Os meus olhos rendem-se, progressivamente, à escuridão.

Momento 8

         Bebo um chá. Penso na semana passada. Agora com as ideias organizadas, depois de juntar as poucas imagens que iam aparecendo diante de mim, percebi que fui violada. A maneira como me lembro das imagens que desfilaram diante dos meus olhos, mas como não me recordo das palavras que me foram ditas ou das palavras que eu disse é massacradora, pois não me permite saber com precisão até que ponto eu, ou aquela espécie de mim, foi alguém activo em todo aquele processo. Sinto-me como um pedaço de lixo, mas sinto-me em recuperação. Penso em Tore. Parte de mim quer ligar-lhe, mas a outra parte, ainda que mais pequena, é forte e persuasiva ao explicar que é apenas o desespero da solidão.

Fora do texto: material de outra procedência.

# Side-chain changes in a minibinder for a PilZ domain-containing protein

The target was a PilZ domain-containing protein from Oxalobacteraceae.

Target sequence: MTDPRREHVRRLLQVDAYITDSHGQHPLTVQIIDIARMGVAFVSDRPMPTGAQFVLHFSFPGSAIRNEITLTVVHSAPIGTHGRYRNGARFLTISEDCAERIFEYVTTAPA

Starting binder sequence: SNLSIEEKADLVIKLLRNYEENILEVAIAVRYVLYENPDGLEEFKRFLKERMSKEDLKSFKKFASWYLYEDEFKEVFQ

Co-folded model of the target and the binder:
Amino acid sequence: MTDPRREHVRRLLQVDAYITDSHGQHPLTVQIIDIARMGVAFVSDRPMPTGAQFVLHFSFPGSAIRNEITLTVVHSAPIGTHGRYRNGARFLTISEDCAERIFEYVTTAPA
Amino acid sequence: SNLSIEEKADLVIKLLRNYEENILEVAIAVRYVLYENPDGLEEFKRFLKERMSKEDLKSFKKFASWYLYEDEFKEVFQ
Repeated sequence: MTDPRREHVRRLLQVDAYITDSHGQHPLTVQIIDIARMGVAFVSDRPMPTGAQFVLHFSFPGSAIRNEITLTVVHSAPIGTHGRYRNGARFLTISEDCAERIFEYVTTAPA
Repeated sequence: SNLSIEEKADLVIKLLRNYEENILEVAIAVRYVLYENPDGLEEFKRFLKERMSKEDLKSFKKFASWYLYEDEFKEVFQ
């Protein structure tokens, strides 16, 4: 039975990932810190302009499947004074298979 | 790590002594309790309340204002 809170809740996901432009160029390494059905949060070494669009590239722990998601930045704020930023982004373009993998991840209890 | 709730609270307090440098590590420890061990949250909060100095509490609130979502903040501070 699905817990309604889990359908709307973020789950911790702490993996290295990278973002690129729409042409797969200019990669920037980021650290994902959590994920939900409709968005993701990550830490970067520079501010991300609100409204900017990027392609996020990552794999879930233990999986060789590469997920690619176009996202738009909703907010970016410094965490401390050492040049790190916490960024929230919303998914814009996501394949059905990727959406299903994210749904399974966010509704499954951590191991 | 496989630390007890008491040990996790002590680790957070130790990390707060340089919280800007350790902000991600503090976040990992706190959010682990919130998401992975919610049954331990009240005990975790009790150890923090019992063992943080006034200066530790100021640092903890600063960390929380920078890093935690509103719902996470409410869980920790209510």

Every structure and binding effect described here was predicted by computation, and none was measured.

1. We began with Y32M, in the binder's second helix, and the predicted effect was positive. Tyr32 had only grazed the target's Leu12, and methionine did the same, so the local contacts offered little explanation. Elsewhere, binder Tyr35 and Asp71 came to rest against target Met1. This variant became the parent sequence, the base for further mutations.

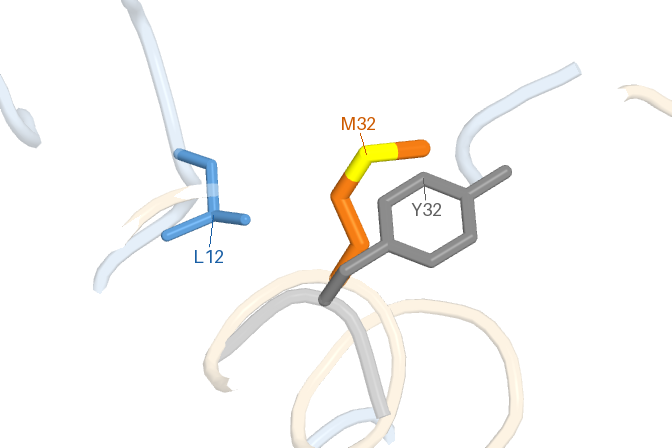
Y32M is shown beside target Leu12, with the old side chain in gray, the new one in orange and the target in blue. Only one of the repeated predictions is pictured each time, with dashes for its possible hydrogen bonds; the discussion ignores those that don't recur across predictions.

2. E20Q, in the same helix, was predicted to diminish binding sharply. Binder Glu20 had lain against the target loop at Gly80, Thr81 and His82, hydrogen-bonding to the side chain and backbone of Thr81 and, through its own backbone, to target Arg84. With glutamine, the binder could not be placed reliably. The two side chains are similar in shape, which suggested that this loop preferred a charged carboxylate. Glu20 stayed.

            Faria algum sentido ligar a alguém que magoei como magoei, alguém acerca de quem a minha opinião não é das melhores?… Quem sabe ligar para tirar a limpo se Tore é o obcecado que imagino… Não. Se realmente o for, ligar-lhe não será uma boa ideia. Iria apenas abrir a sua ferida, mexer com ela e magoá-lo mais uma vez, e relembrar-me de coisas que prefiro esquecer. O que sinto em relação ao que nos liga já mudou várias vezes. A primeira opinião, o primeiro sentimento acerca dos minutos que partilhamos era sóbrio, cru, e cruel. Toda eu sabia o que achar, que imagem ter acerca do sucedido. Quando o vi, algum tempo depois, na rua, naquela tarde em que Tore fez por partilhar os meus erros com Stian, percebi que o arrependimento antes sentido era muito tímido face à incrível magnitude que brotou em cada poro meu. Hoje, sinto-me feliz. Não, não me sinto feliz. Sinto-me satisfeita com que tenha acontecido. Não posso dizer que me sinto feliz simplesmente porque me sinto mais elucidada com as consequências. Ainda que dolorosas, como o foram, como o ainda são… ainda que dolorosas, as consequências mostraram-me quem era realmente a pessoa que eu amava. Ou amo, não sei. A pessoa com quem, apesar de tudo, eu me via a passar o resto da VIDA. A sua natureza. Merda para a natureza! Mais uma vez, terei sido eu a criar esta natureza de Stian? Será possível que num momento tenha destruído tanta coisa? Tenha feito Tore agir como um obcecado, humilhar-me, humilhar Stian… e tenha feito este descer ao nível em que tanto magoa, pura, conscienciosa e acutilantemente a pessoa com quem passou os últimos sete anos?… Não sei. Pouco interessa, agora, mas o facto de pouco interessar não desvia o meu pensamento da realidade, do vazio de pessoas que se sentam comigo, personificadas numa massa de ar que não consigo tocar…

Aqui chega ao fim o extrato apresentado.